The sample runs as a downward crescent: Likely, the adsorbent was disturbed during the spotting, causing the crescent shape.
The plate solvent front end runs crookedly: Either the adsorbent has flaked off the sides of the plate or the sides of the plate are touching the sides of the container (or the paper used to saturate the container) as the plate develops. Crooked plates make it harder to mensurate R_f values accurately.
Many random spots are seen on the plate: Make sure that yous do non accidentally drop any organic compound on the plate. If go a TLC plate and leave it laying on your workbench as yous do the experiment, you might drop or splash an organic compound on the plate.
You see a blur of blue spots on the plate as it develops: Perhaps you used an ink pen instead of a pencil to marker the origin?
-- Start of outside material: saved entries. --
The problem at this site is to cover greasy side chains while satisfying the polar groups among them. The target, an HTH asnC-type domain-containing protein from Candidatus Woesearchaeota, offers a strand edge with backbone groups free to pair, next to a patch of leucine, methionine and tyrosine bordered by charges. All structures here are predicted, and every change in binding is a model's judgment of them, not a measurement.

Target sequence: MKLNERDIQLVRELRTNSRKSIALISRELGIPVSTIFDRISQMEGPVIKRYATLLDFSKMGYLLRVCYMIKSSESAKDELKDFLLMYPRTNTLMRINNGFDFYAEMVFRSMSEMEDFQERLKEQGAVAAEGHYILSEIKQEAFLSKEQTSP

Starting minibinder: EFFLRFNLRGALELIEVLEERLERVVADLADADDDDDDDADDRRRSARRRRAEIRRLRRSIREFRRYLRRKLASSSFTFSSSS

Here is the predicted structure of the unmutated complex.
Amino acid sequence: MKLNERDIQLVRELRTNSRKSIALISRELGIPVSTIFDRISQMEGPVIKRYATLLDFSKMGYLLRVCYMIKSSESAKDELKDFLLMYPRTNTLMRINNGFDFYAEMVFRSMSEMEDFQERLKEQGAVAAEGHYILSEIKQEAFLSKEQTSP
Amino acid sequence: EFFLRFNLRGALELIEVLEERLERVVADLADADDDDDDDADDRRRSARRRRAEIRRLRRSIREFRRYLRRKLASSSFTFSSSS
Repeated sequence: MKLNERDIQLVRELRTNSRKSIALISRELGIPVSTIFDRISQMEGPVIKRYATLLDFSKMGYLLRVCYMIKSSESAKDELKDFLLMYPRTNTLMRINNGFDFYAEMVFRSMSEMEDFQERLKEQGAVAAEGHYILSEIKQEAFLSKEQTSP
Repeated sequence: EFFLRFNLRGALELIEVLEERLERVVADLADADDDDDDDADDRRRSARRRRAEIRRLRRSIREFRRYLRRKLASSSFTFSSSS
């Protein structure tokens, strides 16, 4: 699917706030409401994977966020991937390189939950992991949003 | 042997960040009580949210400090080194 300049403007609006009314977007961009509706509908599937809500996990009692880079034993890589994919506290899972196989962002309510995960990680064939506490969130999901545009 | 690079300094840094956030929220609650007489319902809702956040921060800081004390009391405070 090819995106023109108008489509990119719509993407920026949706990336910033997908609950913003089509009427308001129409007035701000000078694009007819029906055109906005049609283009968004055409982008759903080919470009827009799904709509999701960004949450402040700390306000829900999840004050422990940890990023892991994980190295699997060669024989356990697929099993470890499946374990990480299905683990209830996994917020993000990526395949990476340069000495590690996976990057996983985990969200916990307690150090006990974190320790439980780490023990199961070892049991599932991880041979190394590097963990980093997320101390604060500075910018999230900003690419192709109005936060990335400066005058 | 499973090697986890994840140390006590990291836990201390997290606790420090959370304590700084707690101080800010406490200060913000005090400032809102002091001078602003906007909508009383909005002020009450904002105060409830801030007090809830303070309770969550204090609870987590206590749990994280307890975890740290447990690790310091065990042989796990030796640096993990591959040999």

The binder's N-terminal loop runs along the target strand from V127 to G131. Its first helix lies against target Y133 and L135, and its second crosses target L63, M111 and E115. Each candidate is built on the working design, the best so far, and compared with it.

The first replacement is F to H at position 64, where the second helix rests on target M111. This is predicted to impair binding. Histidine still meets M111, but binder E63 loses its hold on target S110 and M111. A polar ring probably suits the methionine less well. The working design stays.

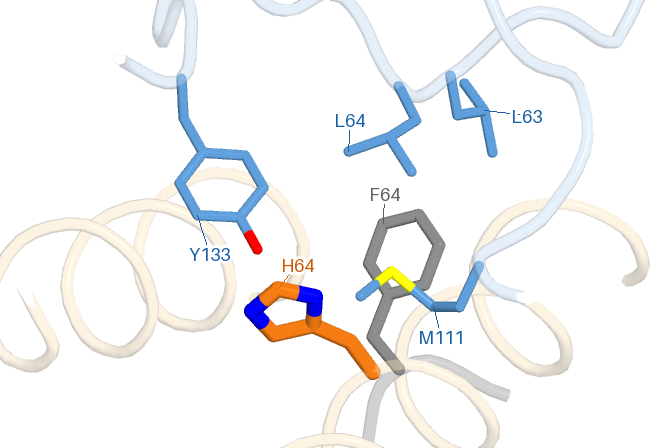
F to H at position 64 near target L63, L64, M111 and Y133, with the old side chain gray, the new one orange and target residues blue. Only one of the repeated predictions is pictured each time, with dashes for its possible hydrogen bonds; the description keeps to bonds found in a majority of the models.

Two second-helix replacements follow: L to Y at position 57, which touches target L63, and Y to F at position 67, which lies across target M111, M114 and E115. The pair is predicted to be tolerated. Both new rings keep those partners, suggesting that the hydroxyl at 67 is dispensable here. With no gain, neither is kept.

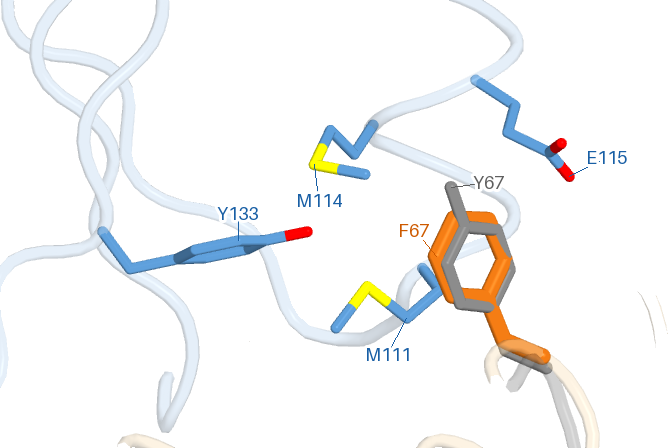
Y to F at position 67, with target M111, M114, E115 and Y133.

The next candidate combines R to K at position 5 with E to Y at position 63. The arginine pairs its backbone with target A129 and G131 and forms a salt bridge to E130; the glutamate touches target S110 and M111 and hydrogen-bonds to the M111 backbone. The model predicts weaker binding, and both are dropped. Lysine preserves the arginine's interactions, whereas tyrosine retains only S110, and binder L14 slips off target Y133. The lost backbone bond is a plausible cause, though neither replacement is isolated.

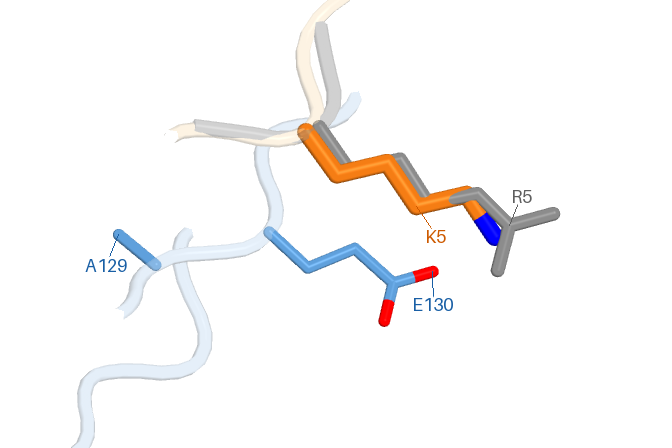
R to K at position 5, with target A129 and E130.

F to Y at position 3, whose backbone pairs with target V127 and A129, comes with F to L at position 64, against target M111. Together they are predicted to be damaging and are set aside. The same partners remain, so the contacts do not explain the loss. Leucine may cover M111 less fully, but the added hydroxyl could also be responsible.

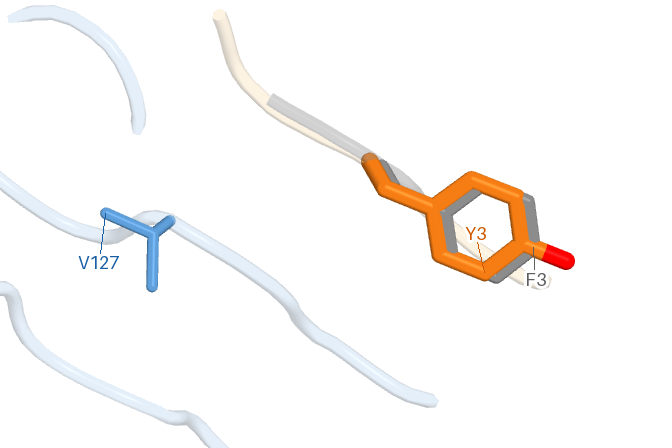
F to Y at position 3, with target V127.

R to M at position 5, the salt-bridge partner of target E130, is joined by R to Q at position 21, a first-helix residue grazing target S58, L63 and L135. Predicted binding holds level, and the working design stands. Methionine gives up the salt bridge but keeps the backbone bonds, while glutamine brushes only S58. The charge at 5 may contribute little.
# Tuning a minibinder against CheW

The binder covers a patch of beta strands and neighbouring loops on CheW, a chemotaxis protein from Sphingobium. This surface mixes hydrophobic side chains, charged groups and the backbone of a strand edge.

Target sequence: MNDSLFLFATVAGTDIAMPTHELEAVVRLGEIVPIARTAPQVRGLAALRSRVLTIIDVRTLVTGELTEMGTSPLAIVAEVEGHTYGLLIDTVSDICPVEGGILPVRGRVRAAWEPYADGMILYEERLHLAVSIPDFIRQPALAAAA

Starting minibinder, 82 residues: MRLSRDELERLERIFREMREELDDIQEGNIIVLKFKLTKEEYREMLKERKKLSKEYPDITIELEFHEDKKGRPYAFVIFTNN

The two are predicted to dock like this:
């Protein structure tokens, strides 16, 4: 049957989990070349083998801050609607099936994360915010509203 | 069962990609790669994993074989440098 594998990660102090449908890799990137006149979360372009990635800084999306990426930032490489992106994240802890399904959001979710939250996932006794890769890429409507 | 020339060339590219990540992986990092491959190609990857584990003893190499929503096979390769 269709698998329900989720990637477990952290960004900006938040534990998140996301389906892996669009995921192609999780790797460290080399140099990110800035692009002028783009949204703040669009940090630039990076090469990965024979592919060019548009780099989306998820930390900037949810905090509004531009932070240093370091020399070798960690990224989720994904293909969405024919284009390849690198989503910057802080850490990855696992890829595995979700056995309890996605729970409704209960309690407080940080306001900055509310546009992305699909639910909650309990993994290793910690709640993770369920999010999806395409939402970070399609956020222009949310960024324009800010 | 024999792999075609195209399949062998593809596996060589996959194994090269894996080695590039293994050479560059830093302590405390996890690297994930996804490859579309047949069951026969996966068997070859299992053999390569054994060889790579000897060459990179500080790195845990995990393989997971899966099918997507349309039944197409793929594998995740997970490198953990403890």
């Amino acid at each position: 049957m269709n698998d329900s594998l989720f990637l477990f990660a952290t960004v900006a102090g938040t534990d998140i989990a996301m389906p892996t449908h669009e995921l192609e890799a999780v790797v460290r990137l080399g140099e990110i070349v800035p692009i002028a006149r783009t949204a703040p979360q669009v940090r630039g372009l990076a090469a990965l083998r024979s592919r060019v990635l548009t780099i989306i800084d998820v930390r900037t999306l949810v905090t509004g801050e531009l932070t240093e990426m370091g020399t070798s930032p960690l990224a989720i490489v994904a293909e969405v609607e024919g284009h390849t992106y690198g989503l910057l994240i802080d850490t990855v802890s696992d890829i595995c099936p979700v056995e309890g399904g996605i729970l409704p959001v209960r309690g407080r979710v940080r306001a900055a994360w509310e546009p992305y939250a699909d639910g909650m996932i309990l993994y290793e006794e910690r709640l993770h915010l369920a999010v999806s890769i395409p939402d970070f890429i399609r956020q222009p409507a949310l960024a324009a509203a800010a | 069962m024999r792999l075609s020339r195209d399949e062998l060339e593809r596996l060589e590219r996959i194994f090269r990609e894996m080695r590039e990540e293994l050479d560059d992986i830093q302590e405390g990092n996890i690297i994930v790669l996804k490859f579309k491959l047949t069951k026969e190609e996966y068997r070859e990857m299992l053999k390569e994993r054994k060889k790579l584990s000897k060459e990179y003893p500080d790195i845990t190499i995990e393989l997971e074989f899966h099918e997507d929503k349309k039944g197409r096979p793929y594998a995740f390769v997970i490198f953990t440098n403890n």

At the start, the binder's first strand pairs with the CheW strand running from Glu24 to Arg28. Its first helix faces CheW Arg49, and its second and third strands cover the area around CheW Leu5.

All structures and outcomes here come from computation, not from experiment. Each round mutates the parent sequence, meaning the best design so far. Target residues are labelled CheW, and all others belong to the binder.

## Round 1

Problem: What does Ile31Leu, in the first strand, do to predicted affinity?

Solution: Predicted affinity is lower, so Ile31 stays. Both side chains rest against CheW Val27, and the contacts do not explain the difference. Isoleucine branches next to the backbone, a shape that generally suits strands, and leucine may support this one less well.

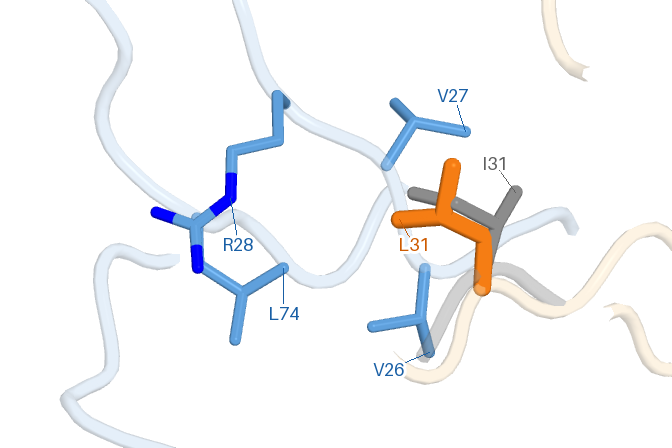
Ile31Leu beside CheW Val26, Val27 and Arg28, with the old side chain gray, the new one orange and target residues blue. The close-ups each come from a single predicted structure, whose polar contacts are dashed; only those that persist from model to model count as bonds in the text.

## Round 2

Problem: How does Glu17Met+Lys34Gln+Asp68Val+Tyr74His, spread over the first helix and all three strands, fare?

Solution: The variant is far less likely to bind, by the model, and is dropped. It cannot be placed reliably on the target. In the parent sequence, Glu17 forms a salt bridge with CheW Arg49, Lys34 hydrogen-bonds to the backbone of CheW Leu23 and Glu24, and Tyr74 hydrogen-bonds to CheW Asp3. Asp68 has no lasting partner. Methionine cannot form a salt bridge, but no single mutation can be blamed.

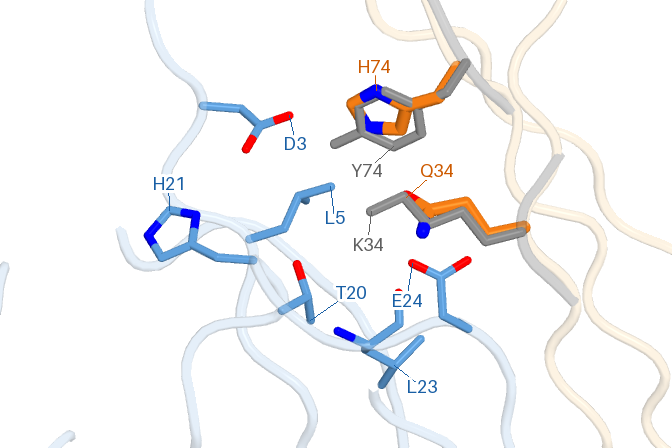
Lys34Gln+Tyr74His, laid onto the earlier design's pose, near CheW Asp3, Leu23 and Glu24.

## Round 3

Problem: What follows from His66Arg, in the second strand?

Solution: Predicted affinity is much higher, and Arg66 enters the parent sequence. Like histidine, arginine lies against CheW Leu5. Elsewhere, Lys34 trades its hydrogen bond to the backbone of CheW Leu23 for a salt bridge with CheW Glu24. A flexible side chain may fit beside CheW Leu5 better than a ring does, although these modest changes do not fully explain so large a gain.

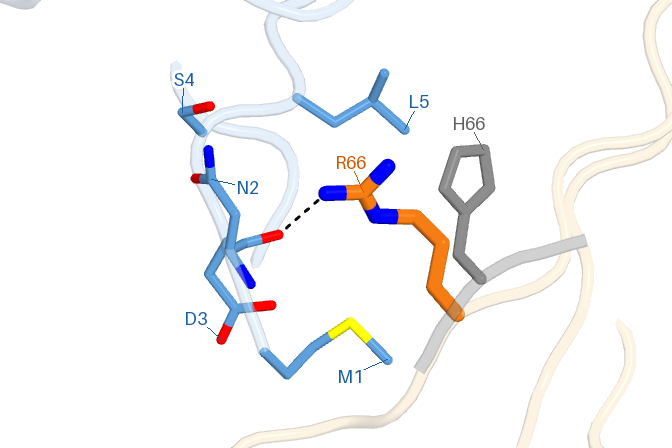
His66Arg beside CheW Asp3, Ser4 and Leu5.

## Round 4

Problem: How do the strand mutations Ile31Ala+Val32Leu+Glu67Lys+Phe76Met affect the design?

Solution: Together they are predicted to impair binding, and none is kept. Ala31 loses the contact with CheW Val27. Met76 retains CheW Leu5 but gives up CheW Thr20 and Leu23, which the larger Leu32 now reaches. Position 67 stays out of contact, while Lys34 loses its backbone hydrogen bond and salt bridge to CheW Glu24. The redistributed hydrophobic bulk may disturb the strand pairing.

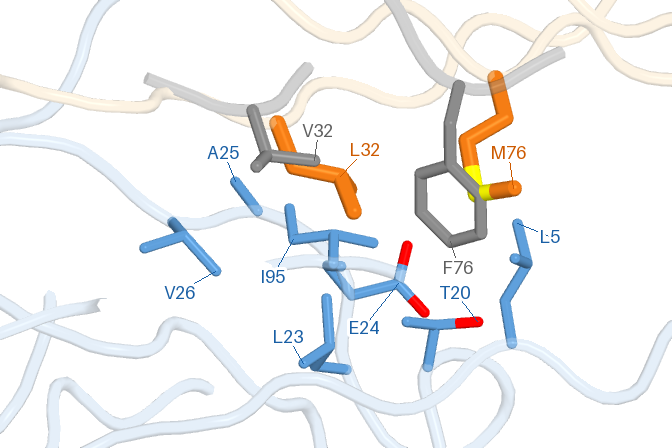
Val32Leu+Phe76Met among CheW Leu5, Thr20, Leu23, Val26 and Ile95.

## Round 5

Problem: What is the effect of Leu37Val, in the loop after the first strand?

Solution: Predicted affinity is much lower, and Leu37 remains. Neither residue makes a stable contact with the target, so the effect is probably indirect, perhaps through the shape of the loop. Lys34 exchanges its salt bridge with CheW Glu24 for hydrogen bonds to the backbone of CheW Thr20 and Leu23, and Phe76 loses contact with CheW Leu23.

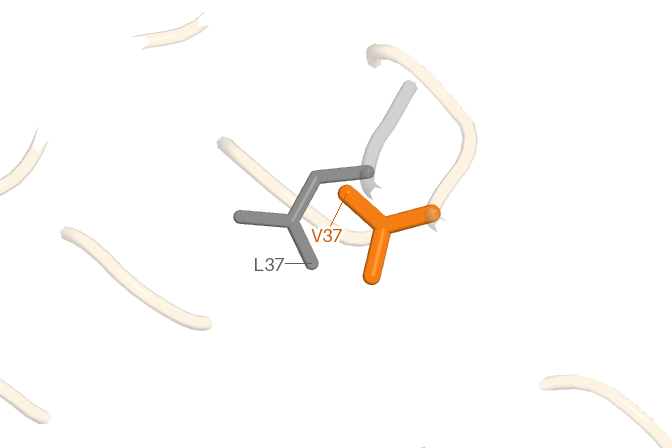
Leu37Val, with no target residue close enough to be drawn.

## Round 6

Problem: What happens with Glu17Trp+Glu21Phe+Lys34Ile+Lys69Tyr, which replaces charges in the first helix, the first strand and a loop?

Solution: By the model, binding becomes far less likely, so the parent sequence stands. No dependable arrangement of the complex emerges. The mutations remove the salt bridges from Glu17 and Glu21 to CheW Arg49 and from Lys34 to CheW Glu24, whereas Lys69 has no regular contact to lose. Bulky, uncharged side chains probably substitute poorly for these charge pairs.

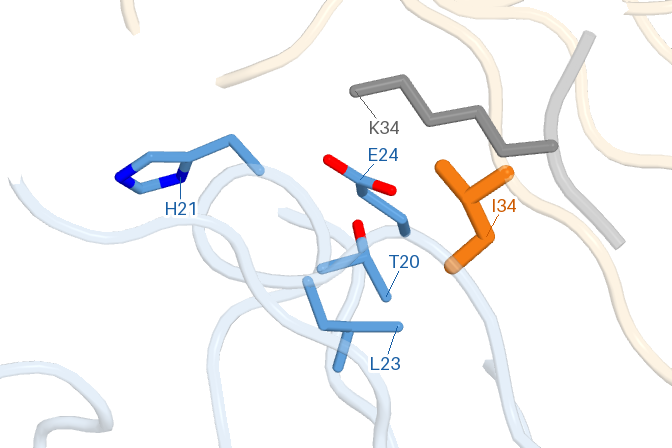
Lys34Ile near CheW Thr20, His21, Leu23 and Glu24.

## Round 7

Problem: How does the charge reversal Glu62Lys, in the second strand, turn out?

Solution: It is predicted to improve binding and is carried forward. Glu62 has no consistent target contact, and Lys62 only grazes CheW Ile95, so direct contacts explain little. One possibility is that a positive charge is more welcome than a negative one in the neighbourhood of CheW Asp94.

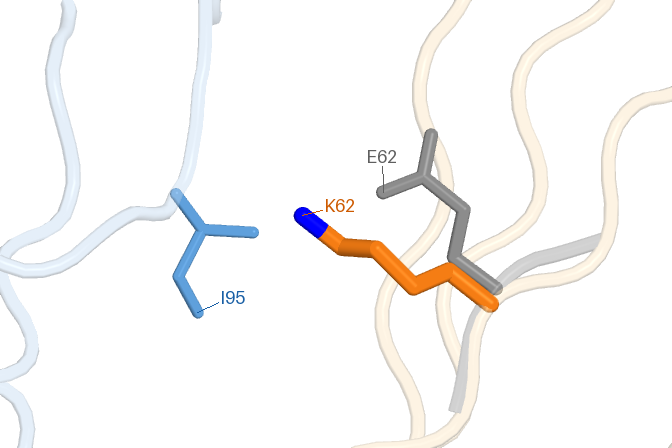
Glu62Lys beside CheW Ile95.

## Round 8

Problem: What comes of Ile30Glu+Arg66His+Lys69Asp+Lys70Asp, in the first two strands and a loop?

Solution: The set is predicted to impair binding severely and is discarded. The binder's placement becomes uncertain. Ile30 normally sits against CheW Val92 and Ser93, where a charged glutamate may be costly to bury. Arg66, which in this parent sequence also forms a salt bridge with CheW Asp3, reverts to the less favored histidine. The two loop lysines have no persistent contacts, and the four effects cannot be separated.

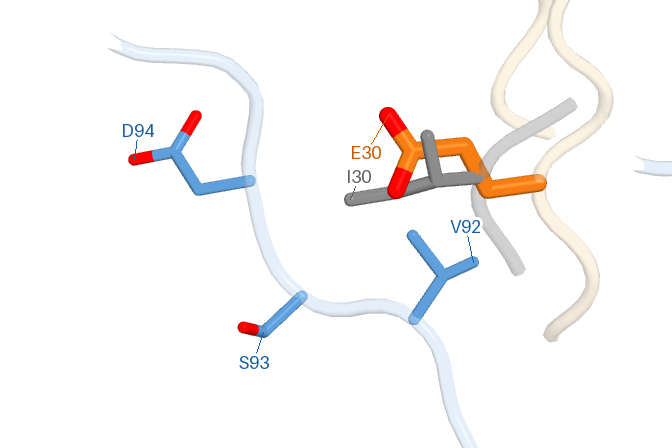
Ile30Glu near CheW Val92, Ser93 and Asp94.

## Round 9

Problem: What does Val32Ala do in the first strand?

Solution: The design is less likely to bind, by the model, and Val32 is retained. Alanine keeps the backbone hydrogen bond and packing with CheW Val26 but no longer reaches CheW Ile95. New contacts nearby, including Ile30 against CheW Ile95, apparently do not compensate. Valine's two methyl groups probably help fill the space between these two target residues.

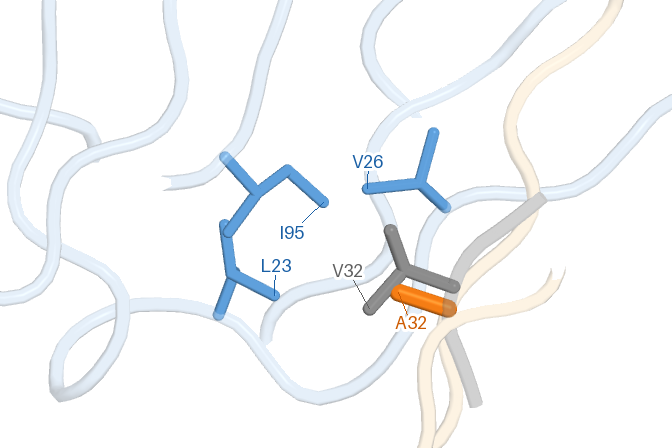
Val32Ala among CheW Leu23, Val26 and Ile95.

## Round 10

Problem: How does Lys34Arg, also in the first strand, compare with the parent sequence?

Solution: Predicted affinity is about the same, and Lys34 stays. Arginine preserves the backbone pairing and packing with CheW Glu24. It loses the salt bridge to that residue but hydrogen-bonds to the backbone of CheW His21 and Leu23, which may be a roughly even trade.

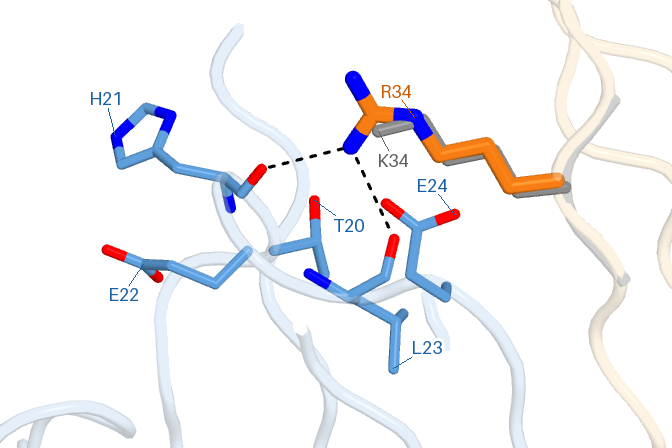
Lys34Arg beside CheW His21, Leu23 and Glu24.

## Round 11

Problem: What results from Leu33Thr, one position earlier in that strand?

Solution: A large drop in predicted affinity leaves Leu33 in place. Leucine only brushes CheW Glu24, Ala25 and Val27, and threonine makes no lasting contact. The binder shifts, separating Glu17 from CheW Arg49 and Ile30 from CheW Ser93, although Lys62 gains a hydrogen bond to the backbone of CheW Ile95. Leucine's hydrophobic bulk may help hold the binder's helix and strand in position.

No spots are seen on the plate: You might not have spotted enough chemical compound, perhaps because the solution of the compound is too dilute. Try concentrating the solution, or spot information technology several times in 1 place, allowing the solvent to dry between applications. Some compounds do not show up under UV light; try another method of visualizing the plate (such every bit staining or exposing to iodine vapor). Or, perhaps y'all do non have any compound because your experiment did not go as well equally planned. If the solvent level in the developing jar is deeper than the origin (spotting line) of the TLC plate, the solvent will dissolve the compounds into the solvent reservoir instead of assuasive them to movement up the plate by capillary action. Thus, yous will not see spots later on the plate is adult. These photos show how the yellow compound is running into the solvent when lifted from the developing jar.

TLC Technique Quiz

See how well you sympathize TLC by taking the online TLC Technique Quiz!